WORK ITEM »
Can you reproduce the data beneath, keeping every line exact?

RECORDS PROVIDED »
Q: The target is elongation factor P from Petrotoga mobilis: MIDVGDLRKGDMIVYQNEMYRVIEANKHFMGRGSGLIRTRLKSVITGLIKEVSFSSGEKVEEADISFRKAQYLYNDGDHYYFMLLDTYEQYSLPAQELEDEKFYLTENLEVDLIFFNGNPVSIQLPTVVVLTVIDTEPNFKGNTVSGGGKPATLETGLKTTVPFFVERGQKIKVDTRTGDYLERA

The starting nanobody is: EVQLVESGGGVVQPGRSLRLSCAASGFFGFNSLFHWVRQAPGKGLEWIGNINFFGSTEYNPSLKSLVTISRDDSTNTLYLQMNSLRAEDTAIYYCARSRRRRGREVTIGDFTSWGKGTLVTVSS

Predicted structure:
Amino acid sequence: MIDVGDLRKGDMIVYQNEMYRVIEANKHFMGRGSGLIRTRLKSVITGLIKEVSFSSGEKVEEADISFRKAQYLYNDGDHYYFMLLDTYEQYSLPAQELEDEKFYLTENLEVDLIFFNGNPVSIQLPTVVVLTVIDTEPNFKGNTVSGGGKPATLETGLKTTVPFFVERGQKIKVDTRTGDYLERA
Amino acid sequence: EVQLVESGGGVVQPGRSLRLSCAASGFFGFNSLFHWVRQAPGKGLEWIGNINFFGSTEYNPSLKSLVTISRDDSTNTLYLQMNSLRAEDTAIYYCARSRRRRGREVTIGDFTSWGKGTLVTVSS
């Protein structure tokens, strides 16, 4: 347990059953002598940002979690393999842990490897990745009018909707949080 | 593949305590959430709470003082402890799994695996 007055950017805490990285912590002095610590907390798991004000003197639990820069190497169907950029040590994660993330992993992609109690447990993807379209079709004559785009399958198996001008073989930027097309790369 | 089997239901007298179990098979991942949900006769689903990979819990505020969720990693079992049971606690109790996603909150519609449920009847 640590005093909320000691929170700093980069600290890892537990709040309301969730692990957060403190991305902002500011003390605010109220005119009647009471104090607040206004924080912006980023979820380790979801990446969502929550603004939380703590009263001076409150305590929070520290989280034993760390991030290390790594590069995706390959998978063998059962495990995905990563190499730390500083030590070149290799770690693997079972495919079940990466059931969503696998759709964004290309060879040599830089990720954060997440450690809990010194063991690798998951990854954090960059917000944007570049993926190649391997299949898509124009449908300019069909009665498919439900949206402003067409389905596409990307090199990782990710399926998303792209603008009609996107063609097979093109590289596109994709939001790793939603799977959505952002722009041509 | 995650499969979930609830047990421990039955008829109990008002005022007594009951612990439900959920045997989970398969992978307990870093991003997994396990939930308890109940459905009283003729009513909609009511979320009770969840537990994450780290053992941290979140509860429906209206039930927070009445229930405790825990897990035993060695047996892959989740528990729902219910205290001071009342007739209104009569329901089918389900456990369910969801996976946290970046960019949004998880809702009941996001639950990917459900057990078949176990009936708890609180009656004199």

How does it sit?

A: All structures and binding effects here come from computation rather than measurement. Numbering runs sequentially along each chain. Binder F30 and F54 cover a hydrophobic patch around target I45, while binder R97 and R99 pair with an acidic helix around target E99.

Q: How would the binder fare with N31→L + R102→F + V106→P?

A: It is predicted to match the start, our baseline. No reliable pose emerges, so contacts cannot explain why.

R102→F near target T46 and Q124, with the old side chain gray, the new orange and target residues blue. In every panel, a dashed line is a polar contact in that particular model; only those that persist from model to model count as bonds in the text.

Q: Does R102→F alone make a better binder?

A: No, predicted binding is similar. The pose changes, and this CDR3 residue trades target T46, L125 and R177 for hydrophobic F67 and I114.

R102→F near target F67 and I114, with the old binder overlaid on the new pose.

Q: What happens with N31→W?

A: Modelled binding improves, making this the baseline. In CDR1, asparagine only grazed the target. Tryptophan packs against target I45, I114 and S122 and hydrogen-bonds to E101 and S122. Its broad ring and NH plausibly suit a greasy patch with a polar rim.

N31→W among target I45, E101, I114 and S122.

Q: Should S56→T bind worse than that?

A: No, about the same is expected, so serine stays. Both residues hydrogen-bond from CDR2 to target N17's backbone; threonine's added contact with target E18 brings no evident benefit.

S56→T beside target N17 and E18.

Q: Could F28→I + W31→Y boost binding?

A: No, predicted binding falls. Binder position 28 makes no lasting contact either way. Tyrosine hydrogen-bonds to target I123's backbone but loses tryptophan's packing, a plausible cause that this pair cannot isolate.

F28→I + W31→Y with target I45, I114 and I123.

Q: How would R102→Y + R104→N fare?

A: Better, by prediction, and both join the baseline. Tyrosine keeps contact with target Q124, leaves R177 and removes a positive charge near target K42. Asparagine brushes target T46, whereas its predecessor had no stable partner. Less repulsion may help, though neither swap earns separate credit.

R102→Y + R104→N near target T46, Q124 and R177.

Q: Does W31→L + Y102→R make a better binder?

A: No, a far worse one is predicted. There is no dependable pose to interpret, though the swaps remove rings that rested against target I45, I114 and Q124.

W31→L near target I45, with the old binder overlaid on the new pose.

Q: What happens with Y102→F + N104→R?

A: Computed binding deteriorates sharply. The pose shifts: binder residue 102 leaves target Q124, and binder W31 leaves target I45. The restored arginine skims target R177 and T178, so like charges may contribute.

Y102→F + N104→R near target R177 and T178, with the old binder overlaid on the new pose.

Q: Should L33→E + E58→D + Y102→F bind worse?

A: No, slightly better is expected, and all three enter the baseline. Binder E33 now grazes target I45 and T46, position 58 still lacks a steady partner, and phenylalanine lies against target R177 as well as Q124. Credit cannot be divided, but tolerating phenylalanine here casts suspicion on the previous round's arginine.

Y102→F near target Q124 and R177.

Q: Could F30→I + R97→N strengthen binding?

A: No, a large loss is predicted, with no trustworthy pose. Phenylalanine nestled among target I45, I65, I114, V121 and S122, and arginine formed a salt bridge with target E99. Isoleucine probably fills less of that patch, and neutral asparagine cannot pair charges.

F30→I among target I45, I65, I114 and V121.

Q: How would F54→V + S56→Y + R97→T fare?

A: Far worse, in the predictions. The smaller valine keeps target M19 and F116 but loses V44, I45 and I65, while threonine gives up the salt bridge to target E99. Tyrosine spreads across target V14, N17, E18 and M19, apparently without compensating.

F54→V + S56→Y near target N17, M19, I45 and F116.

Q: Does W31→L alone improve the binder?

WORKED SOLUTION »
Q: The target is elongation factor P from Petrotoga mobilis: MIDVGDLRKGDMIVYQNEMYRVIEANKHFMGRGSGLIRTRLKSVITGLIKEVSFSSGEKVEEADISFRKAQYLYNDGDHYYFMLLDTYEQYSLPAQELEDEKFYLTENLEVDLIFFNGNPVSIQLPTVVVLTVIDTEPNFKGNTVSGGGKPATLETGLKTTVPFFVERGQKIKVDTRTGDYLERA

The starting nanobody is: EVQLVESGGGVVQPGRSLRLSCAASGFFGFNSLFHWVRQAPGKGLEWIGNINFFGSTEYNPSLKSLVTISRDDSTNTLYLQMNSLRAEDTAIYYCARSRRRRGREVTIGDFTSWGKGTLVTVSS

Predicted structure:
Amino acid sequence: MIDVGDLRKGDMIVYQNEMYRVIEANKHFMGRGSGLIRTRLKSVITGLIKEVSFSSGEKVEEADISFRKAQYLYNDGDHYYFMLLDTYEQYSLPAQELEDEKFYLTENLEVDLIFFNGNPVSIQLPTVVVLTVIDTEPNFKGNTVSGGGKPATLETGLKTTVPFFVERGQKIKVDTRTGDYLERA
Amino acid sequence: EVQLVESGGGVVQPGRSLRLSCAASGFFGFNSLFHWVRQAPGKGLEWIGNINFFGSTEYNPSLKSLVTISRDDSTNTLYLQMNSLRAEDTAIYYCARSRRRRGREVTIGDFTSWGKGTLVTVSS
């Protein structure tokens, strides 16, 4: 347990059953002598940002979690393999842990490897990745009018909707949080 | 593949305590959430709470003082402890799994695996 007055950017805490990285912590002095610590907390798991004000003197639990820069190497169907950029040590994660993330992993992609109690447990993807379209079709004559785009399958198996001008073989930027097309790369 | 089997239901007298179990098979991942949900006769689903990979819990505020969720990693079992049971606690109790996603909150519609449920009847 640590005093909320000691929170700093980069600290890892537990709040309301969730692990957060403190991305902002500011003390605010109220005119009647009471104090607040206004924080912006980023979820380790979801990446969502929550603004939380703590009263001076409150305590929070520290989280034993760390991030290390790594590069995706390959998978063998059962495990995905990563190499730390500083030590070149290799770690693997079972495919079940990466059931969503696998759709964004290309060879040599830089990720954060997440450690809990010194063991690798998951990854954090960059917000944007570049993926190649391997299949898509124009449908300019069909009665498919439900949206402003067409389905596409990307090199990782990710399926998303792209603008009609996107063609097979093109590289596109994709939001790793939603799977959505952002722009041509 | 995650499969979930609830047990421990039955008829109990008002005022007594009951612990439900959920045997989970398969992978307990870093991003997994396990939930308890109940459905009283003729009513909609009511979320009770969840537990994450780290053992941290979140509860429906209206039930927070009445229930405790825990897990035993060695047996892959989740528990729902219910205290001071009342007739209104009569329901089918389900456990369910969801996976946290970046960019949004998880809702009941996001639950990917459900057990078949176990009936708890609180009656004199």

How does it sit?

A: All structures and binding effects here come from computation rather than measurement. Numbering runs sequentially along each chain. Binder F30 and F54 cover a hydrophobic patch around target I45, while binder R97 and R99 pair with an acidic helix around target E99.

Q: How would the binder fare with N31→L + R102→F + V106→P?

A: It is predicted to match the start, our baseline. No reliable pose emerges, so contacts cannot explain why.

R102→F near target T46 and Q124, with the old side chain gray, the new orange and target residues blue. In every panel, a dashed line is a polar contact in that particular model; only those that persist from model to model count as bonds in the text.

Q: Does R102→F alone make a better binder?

A: No, predicted binding is similar. The pose changes, and this CDR3 residue trades target T46, L125 and R177 for hydrophobic F67 and I114.

R102→F near target F67 and I114, with the old binder overlaid on the new pose.

Q: What happens with N31→W?

A: Modelled binding improves, making this the baseline. In CDR1, asparagine only grazed the target. Tryptophan packs against target I45, I114 and S122 and hydrogen-bonds to E101 and S122. Its broad ring and NH plausibly suit a greasy patch with a polar rim.

N31→W among target I45, E101, I114 and S122.

Q: Should S56→T bind worse than that?

A: No, about the same is expected, so serine stays. Both residues hydrogen-bond from CDR2 to target N17's backbone; threonine's added contact with target E18 brings no evident benefit.

S56→T beside target N17 and E18.

Q: Could F28→I + W31→Y boost binding?

A: No, predicted binding falls. Binder position 28 makes no lasting contact either way. Tyrosine hydrogen-bonds to target I123's backbone but loses tryptophan's packing, a plausible cause that this pair cannot isolate.

F28→I + W31→Y with target I45, I114 and I123.

Q: How would R102→Y + R104→N fare?

A: Better, by prediction, and both join the baseline. Tyrosine keeps contact with target Q124, leaves R177 and removes a positive charge near target K42. Asparagine brushes target T46, whereas its predecessor had no stable partner. Less repulsion may help, though neither swap earns separate credit.

R102→Y + R104→N near target T46, Q124 and R177.

Q: Does W31→L + Y102→R make a better binder?

A: No, a far worse one is predicted. There is no dependable pose to interpret, though the swaps remove rings that rested against target I45, I114 and Q124.

W31→L near target I45, with the old binder overlaid on the new pose.

Q: What happens with Y102→F + N104→R?

A: Computed binding deteriorates sharply. The pose shifts: binder residue 102 leaves target Q124, and binder W31 leaves target I45. The restored arginine skims target R177 and T178, so like charges may contribute.

Y102→F + N104→R near target R177 and T178, with the old binder overlaid on the new pose.

Q: Should L33→E + E58→D + Y102→F bind worse?

A: No, slightly better is expected, and all three enter the baseline. Binder E33 now grazes target I45 and T46, position 58 still lacks a steady partner, and phenylalanine lies against target R177 as well as Q124. Credit cannot be divided, but tolerating phenylalanine here casts suspicion on the previous round's arginine.

Y102→F near target Q124 and R177.

Q: Could F30→I + R97→N strengthen binding?

A: No, a large loss is predicted, with no trustworthy pose. Phenylalanine nestled among target I45, I65, I114, V121 and S122, and arginine formed a salt bridge with target E99. Isoleucine probably fills less of that patch, and neutral asparagine cannot pair charges.

F30→I among target I45, I65, I114 and V121.

Q: How would F54→V + S56→Y + R97→T fare?

A: Far worse, in the predictions. The smaller valine keeps target M19 and F116 but loses V44, I45 and I65, while threonine gives up the salt bridge to target E99. Tyrosine spreads across target V14, N17, E18 and M19, apparently without compensating.

F54→V + S56→Y near target N17, M19, I45 and F116.

Q: Does W31→L alone improve the binder?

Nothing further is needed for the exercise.